= Conscription in Georgia =

History and current situation of Georgia's conscription

Conscription in Georgia applies to male citizens aged 18 to 27, who need to serve the Georgia Defence Forces for a period of 12 months.

== History ==
As defined by the Constitution of Georgia, military service is a universal "duty of all capable citizens of the country." In 1997, the Law on Conscription and Military Service was established, forming the basis of male citizens' universal obligation to military service. This service includes four stages: registration, preparation, urgent military service, and service in a reserve unit. In 2003, the reforms introduced a "military tax," which allowed enlistees to delay service by paying a corresponding tax. In 2015, Chapters 29 and 30 of the military law granted exemptions to certain citizens, including those already serving another country, the only son in a family where at least one member has been killed in the struggle for Georgia's territorial integrity or during military service, members of the Parliament of Georgia. Students, priests, and teachers and doctors in villages can defer entrance to service. On June 27, 2016, the Georgian Minister of Defense signed an order abolishing compulsory military service, transitioning to an armed forces system solely based on voluntary recruitment and contract-based service. Conscription was reinstated later that year after consultations with international experts, and the military tax was increased from $3 to $21 per month.

== Current situation ==
Currently, conscription constitutes more than 20% of Georgia's defense force. The changes of law in 2024 abolished the exemptions for students, who are required to participate in a one-month basic training course during the summer holidays. Only a one-time deferral of one year is possible, with the fee for deferring call-up being around 3,500 euros, while the average household income in Georgia is around 500 euros. Moreover, priest's exemption from military service is also abolished in 2024.

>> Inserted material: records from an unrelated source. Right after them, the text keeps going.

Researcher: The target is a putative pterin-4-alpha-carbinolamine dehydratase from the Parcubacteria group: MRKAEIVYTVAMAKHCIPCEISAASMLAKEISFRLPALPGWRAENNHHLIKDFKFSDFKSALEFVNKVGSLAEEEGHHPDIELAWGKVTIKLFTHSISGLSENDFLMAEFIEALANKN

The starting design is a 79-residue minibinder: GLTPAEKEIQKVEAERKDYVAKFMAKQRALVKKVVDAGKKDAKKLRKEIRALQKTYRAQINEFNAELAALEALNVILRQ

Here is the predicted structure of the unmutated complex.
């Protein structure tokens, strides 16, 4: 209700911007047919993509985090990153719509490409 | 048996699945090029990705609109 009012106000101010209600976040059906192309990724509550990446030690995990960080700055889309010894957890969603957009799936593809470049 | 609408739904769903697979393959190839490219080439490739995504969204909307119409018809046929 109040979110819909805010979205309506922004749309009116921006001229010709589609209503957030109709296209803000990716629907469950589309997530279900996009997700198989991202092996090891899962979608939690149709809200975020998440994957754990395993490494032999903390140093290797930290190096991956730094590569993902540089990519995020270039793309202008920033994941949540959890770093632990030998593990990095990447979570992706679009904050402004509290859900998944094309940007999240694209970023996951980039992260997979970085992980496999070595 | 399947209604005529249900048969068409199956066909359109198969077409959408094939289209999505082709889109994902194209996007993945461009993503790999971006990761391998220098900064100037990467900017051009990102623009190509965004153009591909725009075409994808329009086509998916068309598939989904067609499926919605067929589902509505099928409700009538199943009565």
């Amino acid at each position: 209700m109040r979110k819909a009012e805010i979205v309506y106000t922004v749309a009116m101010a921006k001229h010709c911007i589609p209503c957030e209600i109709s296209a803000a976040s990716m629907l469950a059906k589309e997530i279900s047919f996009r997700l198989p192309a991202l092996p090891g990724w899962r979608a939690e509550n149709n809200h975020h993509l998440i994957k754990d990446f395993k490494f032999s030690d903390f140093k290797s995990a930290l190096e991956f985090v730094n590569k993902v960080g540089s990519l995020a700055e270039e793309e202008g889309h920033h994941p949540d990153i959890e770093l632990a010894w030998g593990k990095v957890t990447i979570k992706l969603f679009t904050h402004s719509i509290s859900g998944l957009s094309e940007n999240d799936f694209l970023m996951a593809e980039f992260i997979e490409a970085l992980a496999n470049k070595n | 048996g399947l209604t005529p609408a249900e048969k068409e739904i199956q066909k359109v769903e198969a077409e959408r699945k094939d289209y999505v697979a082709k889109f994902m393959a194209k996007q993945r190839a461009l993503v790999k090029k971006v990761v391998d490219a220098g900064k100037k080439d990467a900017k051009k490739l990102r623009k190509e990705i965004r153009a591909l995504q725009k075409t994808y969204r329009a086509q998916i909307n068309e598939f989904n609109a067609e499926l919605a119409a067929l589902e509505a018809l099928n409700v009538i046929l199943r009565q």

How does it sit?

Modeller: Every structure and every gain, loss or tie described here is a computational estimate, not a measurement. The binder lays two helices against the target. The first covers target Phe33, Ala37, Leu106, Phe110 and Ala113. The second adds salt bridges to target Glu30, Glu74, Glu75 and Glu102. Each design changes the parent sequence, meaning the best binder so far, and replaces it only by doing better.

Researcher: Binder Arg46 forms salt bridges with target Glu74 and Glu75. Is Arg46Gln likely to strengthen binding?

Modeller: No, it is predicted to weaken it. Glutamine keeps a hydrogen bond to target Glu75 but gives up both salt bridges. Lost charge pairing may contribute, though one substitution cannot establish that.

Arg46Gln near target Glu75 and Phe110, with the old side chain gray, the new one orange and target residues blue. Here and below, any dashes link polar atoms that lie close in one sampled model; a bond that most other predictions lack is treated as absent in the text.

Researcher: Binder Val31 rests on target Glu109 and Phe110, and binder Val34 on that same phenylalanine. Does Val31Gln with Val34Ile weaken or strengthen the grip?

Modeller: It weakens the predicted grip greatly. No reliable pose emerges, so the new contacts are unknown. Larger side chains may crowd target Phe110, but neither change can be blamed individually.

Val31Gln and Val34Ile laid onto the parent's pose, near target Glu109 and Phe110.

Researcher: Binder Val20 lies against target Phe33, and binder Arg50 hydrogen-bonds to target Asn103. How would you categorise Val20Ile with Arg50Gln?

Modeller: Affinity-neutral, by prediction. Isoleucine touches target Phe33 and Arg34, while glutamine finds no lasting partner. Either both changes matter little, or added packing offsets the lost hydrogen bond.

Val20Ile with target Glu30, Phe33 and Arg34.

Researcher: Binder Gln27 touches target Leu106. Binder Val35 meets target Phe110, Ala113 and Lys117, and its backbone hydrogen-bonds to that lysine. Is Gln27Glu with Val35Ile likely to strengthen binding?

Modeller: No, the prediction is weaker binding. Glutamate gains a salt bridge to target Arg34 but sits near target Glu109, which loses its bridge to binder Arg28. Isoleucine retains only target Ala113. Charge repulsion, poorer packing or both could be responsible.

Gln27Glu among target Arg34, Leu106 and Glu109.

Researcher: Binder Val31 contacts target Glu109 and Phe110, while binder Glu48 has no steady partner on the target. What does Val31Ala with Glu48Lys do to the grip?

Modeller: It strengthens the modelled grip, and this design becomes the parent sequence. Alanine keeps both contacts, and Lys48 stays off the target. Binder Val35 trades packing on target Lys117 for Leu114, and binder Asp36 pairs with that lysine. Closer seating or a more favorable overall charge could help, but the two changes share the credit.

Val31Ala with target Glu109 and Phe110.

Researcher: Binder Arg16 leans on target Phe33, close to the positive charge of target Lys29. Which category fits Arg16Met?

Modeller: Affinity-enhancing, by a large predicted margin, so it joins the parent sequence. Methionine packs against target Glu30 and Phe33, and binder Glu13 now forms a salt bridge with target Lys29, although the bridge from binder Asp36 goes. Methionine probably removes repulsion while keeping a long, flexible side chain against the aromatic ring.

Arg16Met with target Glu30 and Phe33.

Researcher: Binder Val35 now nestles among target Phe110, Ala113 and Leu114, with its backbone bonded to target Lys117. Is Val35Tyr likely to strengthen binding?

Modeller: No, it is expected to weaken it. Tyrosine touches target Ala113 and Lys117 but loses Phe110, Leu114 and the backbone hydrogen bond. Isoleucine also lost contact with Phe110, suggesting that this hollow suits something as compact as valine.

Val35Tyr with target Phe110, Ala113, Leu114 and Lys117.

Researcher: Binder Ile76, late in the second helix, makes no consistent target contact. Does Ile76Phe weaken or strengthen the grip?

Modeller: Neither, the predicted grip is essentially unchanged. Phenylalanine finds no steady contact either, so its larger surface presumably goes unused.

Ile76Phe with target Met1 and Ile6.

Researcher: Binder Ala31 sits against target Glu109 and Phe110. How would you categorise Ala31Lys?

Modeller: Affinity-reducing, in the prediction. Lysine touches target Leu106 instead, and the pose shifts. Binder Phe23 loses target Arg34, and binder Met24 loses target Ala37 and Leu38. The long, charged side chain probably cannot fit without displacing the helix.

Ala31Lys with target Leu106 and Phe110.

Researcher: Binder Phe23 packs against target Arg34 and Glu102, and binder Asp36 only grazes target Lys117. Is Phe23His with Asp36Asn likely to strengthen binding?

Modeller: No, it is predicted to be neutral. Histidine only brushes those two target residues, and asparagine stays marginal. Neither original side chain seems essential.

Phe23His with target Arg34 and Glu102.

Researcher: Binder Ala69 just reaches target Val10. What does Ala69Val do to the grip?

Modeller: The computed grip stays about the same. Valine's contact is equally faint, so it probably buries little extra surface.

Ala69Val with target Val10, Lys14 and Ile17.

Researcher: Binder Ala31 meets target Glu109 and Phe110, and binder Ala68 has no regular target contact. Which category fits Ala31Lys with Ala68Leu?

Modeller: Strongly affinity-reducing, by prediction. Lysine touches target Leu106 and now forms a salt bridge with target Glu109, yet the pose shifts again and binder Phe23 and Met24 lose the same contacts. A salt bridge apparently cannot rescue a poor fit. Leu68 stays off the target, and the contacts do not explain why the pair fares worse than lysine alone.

== Conscientious objection ==
According to the 2023 EBCO report, the libertarian political party, Girchi Party, that opposes conscription, had founded a religious association and issued certificates to young men as priests to help them avoid compulsory military service. This practice was stopped by the new code in 2024. The 2024 law has also made the process for conscientious objection more complicated. Under the new law, civilians who refuse military service due to conscience, thought, or religion can perform alternative civilian service in peacetime. The state commission, in coordination with civil organizations, determines the nature and place of such service, which includes roles in emergency services, the environmental sector, construction, agriculture, and social services.

Despite the abolishment of exemption for priest, the 2002 Constitutional Agreement between the Georgian state and the Orthodox Church still grants exemption privileges exclusively to Orthodox priests.

== Criticism ==
Despite the introduction of alternative civilian service, its implementation has been lacking. There is no clear record of deployment locations or statistics on community service participants. To date, there have been no known cases of criminal proceedings against objectors applying for community service. The new conscription system will also put the priests belonging to the Georgian Orthodox Church in a privileged position by omission.

On March 11, 2023, the Girchi Party organized a large-scale public protest against the government's attempts to expand conscription.